» DESCRIPTION OF THE TASK:
Take the lines below from the one with "With V106N, predicted" through the one with "The D31V change" and retype them exactly. Include nothing else, and no pictures.

Data entries:

********************

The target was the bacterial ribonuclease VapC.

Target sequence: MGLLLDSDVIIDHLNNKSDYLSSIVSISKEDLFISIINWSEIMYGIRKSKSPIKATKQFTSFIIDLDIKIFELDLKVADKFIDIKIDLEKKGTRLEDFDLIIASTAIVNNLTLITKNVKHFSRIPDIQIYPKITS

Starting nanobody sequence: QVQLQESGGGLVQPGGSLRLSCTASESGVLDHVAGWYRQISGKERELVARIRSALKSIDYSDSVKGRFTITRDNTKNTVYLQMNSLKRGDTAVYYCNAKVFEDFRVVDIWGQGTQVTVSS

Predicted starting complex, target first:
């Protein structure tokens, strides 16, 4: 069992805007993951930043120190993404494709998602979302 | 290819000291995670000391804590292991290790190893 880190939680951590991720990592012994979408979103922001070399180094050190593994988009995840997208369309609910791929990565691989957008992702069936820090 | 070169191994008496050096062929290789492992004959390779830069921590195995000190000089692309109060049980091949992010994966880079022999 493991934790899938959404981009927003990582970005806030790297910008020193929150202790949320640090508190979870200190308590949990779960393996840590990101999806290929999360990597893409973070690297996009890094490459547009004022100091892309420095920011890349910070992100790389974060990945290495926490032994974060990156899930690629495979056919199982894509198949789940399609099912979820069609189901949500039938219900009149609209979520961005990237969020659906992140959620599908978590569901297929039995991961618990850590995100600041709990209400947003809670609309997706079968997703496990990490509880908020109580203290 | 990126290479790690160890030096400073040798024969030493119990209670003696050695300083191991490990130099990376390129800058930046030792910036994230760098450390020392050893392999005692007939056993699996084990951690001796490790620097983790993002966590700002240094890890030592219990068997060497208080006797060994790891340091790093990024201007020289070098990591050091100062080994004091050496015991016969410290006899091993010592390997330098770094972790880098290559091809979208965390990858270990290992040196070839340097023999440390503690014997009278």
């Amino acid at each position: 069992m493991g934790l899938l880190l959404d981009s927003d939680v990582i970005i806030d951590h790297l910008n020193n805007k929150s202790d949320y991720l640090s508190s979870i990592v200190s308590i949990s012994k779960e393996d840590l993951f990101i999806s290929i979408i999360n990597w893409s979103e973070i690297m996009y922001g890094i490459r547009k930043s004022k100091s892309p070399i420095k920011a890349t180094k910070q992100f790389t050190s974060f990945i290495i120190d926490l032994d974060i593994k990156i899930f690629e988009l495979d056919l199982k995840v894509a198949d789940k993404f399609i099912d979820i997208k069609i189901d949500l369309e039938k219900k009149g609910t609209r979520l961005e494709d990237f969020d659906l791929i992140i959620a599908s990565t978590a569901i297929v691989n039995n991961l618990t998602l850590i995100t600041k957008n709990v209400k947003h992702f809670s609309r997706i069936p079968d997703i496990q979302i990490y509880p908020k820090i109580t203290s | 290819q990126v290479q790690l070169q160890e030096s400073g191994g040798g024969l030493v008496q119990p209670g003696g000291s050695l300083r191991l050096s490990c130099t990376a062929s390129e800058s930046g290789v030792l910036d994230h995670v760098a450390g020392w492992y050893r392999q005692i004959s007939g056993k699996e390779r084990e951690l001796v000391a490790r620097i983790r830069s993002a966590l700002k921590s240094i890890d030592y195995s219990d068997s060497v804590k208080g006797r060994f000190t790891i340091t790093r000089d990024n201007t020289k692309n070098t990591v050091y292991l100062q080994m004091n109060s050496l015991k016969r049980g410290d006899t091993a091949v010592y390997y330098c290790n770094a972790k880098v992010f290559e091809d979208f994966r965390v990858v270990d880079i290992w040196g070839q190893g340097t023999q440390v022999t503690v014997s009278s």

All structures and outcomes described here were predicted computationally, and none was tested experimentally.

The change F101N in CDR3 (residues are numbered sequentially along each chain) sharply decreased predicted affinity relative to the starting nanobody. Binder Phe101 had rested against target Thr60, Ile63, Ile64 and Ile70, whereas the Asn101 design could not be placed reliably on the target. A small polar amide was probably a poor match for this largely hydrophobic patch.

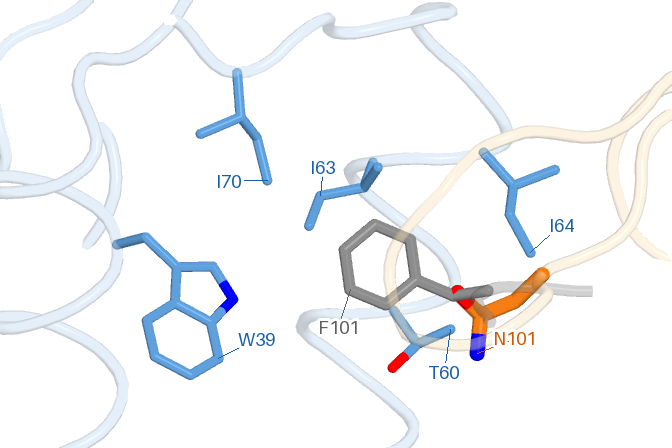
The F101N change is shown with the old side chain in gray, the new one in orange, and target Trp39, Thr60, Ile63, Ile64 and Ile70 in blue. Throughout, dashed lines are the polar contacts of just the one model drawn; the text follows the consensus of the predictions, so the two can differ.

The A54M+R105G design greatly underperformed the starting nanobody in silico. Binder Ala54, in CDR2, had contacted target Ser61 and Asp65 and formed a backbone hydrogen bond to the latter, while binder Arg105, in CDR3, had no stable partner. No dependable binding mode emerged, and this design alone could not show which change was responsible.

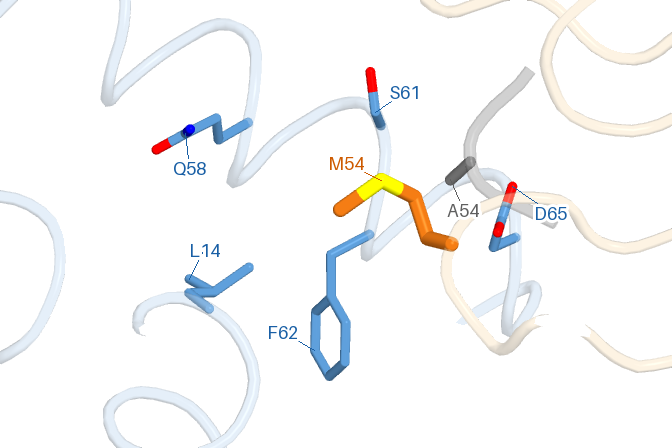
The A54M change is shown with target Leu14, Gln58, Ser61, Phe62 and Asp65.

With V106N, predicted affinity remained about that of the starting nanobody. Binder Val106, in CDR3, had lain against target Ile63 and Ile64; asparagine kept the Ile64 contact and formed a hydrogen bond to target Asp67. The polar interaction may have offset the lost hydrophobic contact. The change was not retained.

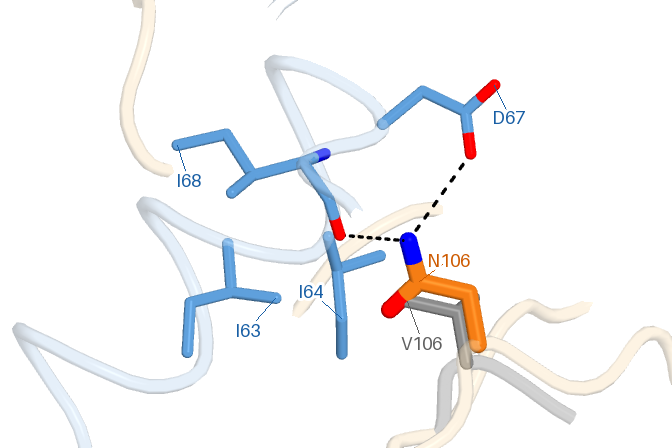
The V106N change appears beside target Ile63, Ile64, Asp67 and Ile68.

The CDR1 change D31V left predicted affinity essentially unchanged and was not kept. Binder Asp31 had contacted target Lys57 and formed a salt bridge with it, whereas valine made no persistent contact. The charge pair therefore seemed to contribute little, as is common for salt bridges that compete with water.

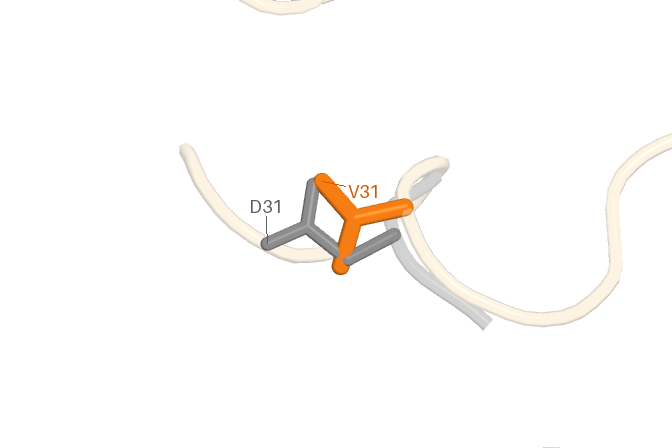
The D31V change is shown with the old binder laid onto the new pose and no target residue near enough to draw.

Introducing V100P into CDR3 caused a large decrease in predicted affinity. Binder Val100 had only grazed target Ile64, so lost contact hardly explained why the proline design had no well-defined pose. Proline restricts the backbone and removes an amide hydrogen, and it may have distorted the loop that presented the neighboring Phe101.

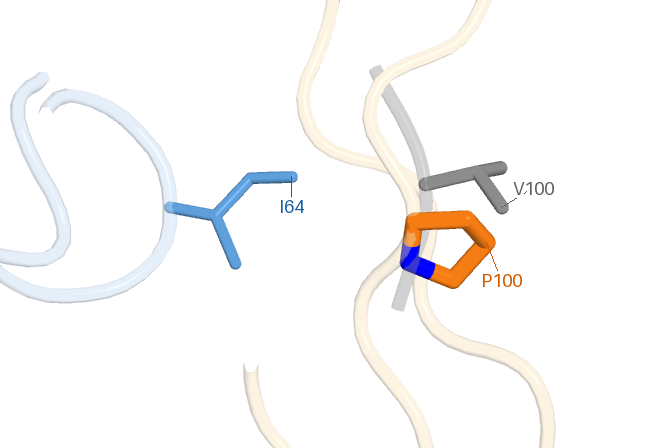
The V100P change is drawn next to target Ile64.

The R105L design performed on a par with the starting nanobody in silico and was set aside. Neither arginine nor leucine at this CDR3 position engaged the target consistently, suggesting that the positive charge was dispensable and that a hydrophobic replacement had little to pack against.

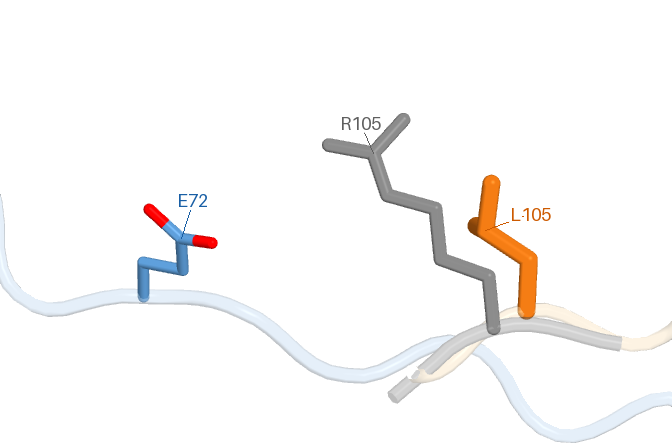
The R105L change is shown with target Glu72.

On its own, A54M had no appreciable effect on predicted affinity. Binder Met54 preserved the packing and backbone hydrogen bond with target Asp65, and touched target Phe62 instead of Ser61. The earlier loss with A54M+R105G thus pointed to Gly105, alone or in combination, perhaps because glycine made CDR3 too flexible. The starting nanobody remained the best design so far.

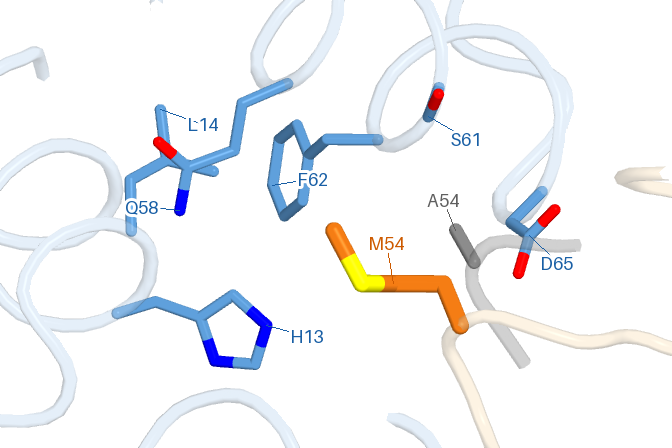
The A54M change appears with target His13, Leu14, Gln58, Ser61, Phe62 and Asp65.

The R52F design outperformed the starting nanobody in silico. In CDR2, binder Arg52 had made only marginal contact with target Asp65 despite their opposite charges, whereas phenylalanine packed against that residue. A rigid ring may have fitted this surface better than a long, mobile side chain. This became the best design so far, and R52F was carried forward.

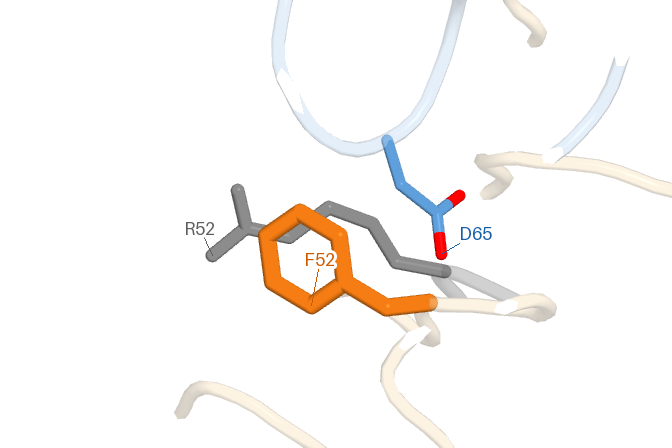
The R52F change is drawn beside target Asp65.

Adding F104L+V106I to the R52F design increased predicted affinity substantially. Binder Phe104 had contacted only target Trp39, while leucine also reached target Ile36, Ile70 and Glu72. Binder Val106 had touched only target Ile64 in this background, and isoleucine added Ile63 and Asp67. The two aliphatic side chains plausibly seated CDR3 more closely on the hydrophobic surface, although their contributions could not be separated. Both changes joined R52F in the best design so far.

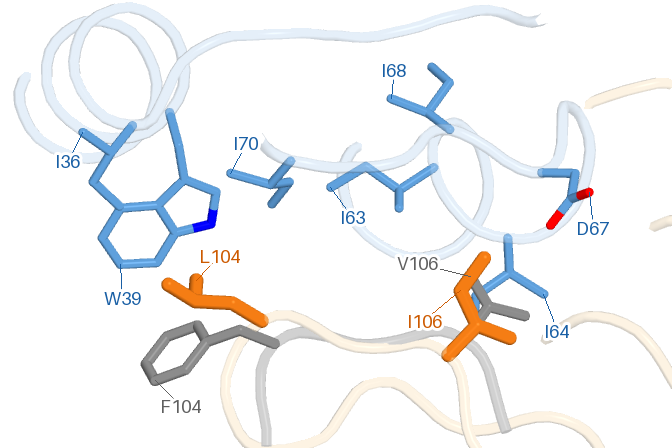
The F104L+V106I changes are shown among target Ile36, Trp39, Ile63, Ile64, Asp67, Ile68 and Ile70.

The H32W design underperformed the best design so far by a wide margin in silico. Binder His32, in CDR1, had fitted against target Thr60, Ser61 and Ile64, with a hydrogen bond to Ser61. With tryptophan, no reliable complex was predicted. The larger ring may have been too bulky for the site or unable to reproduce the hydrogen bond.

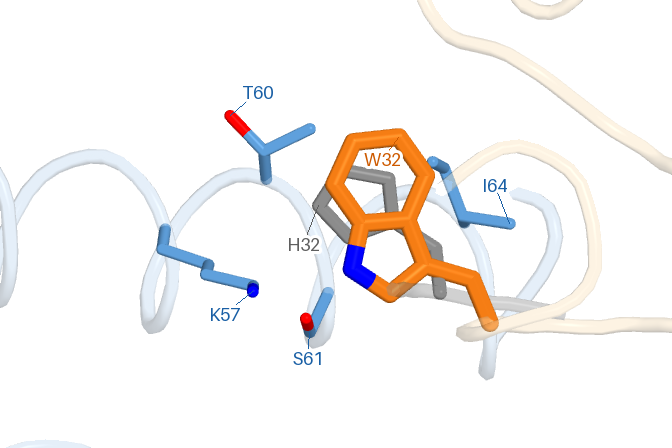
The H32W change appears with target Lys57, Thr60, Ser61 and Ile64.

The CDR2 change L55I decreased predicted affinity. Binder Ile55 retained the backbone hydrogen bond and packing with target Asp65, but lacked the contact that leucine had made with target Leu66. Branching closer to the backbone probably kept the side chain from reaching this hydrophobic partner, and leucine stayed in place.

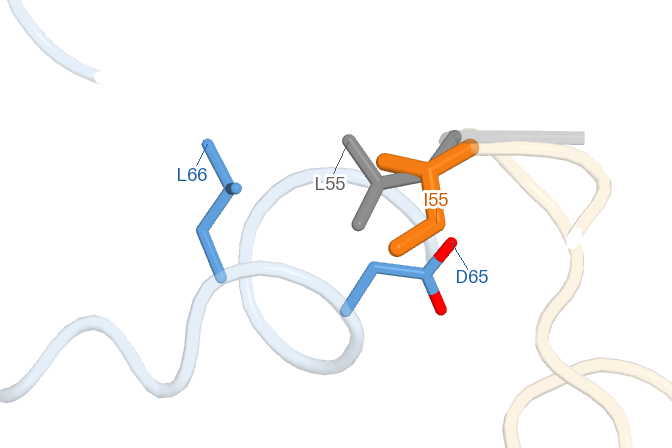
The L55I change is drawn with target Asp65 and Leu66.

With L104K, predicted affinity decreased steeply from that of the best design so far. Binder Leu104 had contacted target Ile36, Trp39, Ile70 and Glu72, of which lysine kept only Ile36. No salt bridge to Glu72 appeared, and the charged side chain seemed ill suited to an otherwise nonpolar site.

********************

» RESULT FOR THIS TASK:
With V106N, predicted affinity remained about that of the starting nanobody. Binder Val106, in CDR3, had lain against target Ile63 and Ile64; asparagine kept the Ile64 contact and formed a hydrogen bond to target Asp67. The polar interaction may have offset the lost hydrophobic contact. The change was not retained.

The V106N change appears beside target Ile63, Ile64, Asp67 and Ile68.

The CDR1 change D31V left predicted affinity essentially unchanged and was not kept. Binder Asp31 had contacted target Lys57 and formed a salt bridge with it, whereas valine made no persistent contact. The charge pair therefore seemed to contribute little, as is common for salt bridges that compete with water.

The D31V change is shown with the old binder laid onto the new pose and no target residue near enough to draw.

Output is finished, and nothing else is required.